An MFA, Again!

| Vermont College of Fine Arts

So, for the past 18 months, I’ve spent my free time earning an MFA in creative nonfiction from the Vermont College of Fine Arts, also known as VCFA. I officially graduated today, a newly minted (or reminted?) MFA.

I earned my MFA in poetry from the University of Maryland, College Park in 2003, and my PhD in Creative Writing from the University of Nebraska-Lincoln in 2008. In other words, I’ve been out of school for more than a decade. It was wonderful returning to the life of a student, having my own work be the focus of expert teachers’ scrutiny and feedback.

What a privilege it is to be a student. I’m not sure I understood this when I was in my mid-twenties. This time around, I tried to take every advantage of the opportunities given to me, every offer of critique, every bit of individualized attention. I wrote my critical thesis on the pedagogy of teaching the undergraduate, introductory-level nonfiction workshop, a project that I hope at some point I’ll be able to put to good use in the classroom. And I used my creative thesis to focus on a recently completed manuscript, Exhibitions, a collection of essays about art, Jewish identity, genocide, and the ethical issues of representation. I’m not sure that I would have written Taste: A Book in Small Bites (in a mere 11 months), without the help of advisors like Patrick Madden and Bob Vivian. In other words, my time at VCFA was put to very good use.
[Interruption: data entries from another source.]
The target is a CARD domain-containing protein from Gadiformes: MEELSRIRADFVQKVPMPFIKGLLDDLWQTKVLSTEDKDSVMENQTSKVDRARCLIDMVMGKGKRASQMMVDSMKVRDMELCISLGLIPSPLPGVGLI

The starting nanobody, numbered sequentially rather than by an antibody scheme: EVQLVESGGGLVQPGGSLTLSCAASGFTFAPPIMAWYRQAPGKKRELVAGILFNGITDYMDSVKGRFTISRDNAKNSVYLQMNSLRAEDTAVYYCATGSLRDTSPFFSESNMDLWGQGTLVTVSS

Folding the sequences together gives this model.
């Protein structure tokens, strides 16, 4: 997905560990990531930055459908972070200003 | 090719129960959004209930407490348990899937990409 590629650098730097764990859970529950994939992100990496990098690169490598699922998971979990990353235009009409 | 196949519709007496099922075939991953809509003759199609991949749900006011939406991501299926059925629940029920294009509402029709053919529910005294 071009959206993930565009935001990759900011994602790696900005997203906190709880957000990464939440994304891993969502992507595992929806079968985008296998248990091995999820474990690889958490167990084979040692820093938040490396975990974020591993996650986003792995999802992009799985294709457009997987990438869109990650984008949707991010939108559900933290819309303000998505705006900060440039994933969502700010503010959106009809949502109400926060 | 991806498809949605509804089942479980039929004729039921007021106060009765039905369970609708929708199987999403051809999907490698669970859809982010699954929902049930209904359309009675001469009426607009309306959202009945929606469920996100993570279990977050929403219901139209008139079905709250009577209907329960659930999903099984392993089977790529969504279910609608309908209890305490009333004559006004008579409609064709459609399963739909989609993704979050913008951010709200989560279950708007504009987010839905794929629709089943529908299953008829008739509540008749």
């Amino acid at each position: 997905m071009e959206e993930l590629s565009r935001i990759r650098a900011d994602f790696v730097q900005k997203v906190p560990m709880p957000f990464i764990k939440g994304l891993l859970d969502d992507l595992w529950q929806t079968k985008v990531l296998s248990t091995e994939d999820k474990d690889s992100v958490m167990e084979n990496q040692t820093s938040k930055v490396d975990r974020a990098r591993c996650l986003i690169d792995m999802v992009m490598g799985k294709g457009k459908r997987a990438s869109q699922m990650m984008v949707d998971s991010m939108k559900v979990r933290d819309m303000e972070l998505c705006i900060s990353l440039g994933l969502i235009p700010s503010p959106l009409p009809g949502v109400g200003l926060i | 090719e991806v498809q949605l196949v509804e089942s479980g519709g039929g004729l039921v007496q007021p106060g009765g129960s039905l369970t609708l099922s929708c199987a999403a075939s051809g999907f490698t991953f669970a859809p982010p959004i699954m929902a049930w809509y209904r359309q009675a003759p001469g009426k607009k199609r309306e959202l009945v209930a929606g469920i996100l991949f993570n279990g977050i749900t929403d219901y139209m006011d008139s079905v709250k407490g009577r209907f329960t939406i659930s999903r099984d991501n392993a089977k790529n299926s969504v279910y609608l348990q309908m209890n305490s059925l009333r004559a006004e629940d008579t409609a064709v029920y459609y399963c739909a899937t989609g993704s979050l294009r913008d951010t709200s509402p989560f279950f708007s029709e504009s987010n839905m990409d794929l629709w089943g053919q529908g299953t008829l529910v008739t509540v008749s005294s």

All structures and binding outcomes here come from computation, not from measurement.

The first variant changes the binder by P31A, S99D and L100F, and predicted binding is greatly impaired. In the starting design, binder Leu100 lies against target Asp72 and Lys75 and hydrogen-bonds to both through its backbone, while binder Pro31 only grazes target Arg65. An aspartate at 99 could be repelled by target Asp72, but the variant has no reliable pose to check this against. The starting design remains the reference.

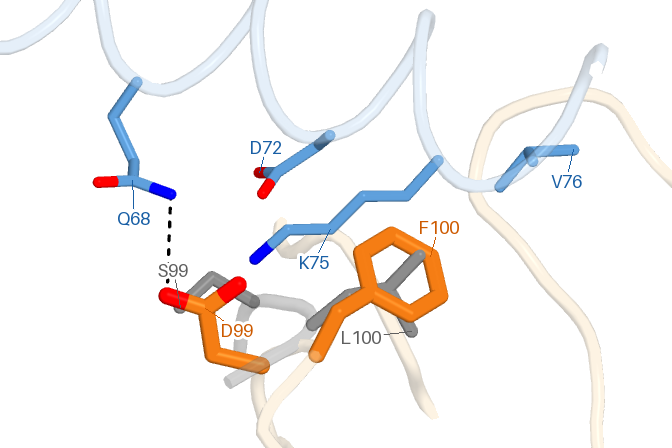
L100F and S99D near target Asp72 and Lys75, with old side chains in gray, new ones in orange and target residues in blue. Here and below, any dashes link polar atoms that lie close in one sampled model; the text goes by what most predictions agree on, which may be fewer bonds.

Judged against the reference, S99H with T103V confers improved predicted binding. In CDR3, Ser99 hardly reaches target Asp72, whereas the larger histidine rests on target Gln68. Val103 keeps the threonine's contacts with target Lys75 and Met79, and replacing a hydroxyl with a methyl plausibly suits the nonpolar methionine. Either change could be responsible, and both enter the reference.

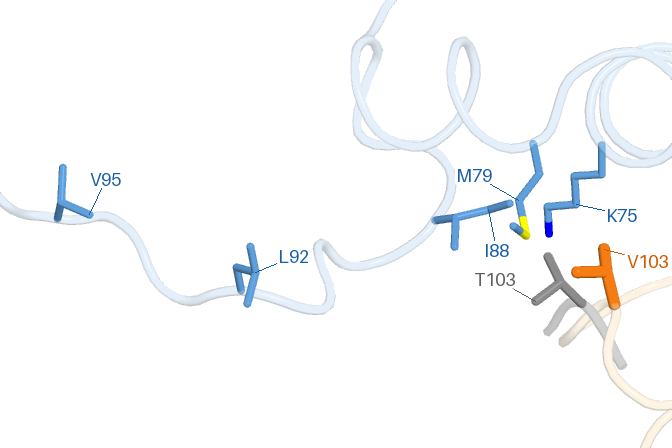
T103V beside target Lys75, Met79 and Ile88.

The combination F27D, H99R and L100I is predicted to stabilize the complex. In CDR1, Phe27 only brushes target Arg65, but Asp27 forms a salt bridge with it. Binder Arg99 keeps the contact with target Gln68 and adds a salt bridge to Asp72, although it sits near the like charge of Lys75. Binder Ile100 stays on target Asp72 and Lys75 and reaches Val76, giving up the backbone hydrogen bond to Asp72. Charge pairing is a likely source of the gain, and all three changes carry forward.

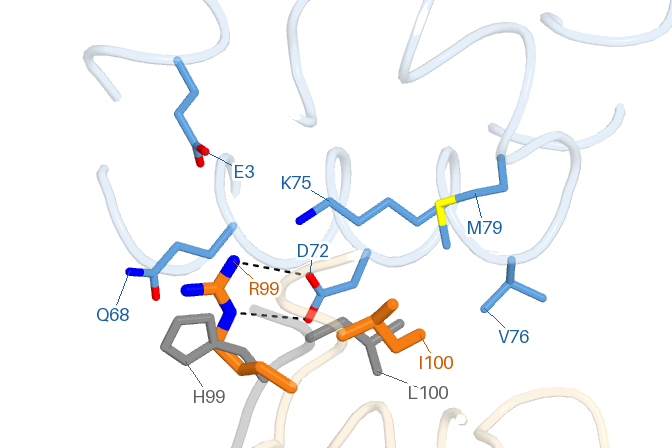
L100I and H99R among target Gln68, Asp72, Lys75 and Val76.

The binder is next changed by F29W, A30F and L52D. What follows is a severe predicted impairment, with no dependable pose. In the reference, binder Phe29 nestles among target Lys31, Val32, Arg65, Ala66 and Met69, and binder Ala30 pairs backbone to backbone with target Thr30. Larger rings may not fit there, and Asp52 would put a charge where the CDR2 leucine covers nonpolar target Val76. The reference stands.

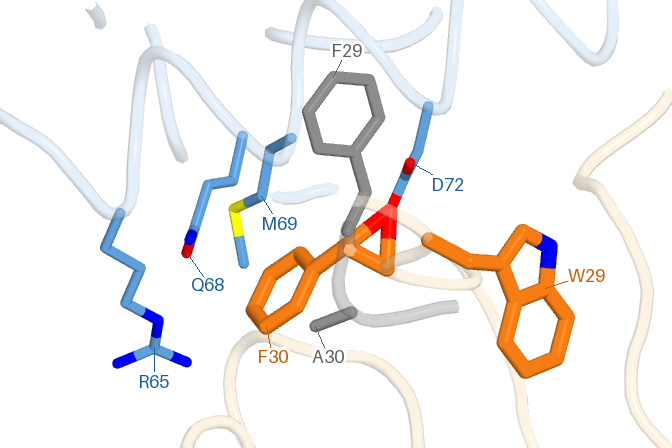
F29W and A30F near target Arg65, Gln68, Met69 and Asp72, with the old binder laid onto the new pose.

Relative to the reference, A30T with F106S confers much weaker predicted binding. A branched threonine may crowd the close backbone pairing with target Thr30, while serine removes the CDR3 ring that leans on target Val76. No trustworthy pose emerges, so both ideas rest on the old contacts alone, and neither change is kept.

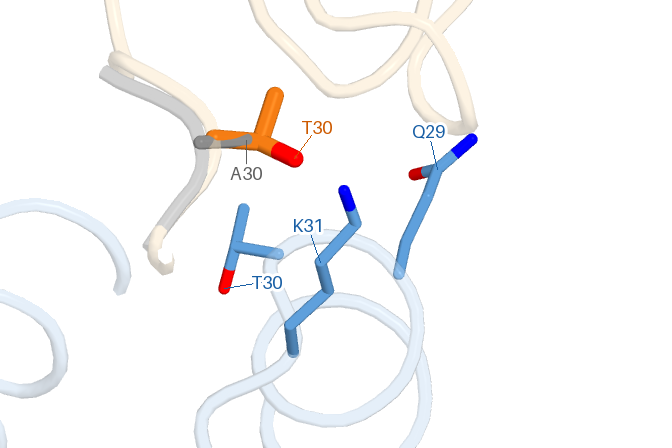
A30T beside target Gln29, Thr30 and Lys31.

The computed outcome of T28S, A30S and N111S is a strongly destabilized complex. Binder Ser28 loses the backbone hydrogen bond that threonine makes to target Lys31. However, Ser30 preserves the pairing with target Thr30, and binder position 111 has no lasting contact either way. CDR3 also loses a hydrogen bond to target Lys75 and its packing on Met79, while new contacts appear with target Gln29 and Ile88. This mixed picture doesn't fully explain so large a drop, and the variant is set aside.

Perhaps the strangest part of the whole experience was doing my entire degree online. VCFA’s program is a low-residency, which means that the majority of one’s work is done via monthly communications with an advisor. But, twice a year, all the students are supposed to go to Vermont for 10 days on campus. During the pandemic this became impossible, and the summer and winter residencies were largely conducted via Zoom. So, I’ve never been to Montpelier, and I wonder if I’ll ever get the chance to visit the College in person.

In any case, I’m so grateful for my–virtual–time at VCFA. I wish I could be a student forever. As much as I enjoy leading my own classroom and doing the work of a full professor at an R1 university, there’s something really liberating about relinquishing that control and returning to the state of openness, curiosity, and even vulnerability that defines the experience of being a student.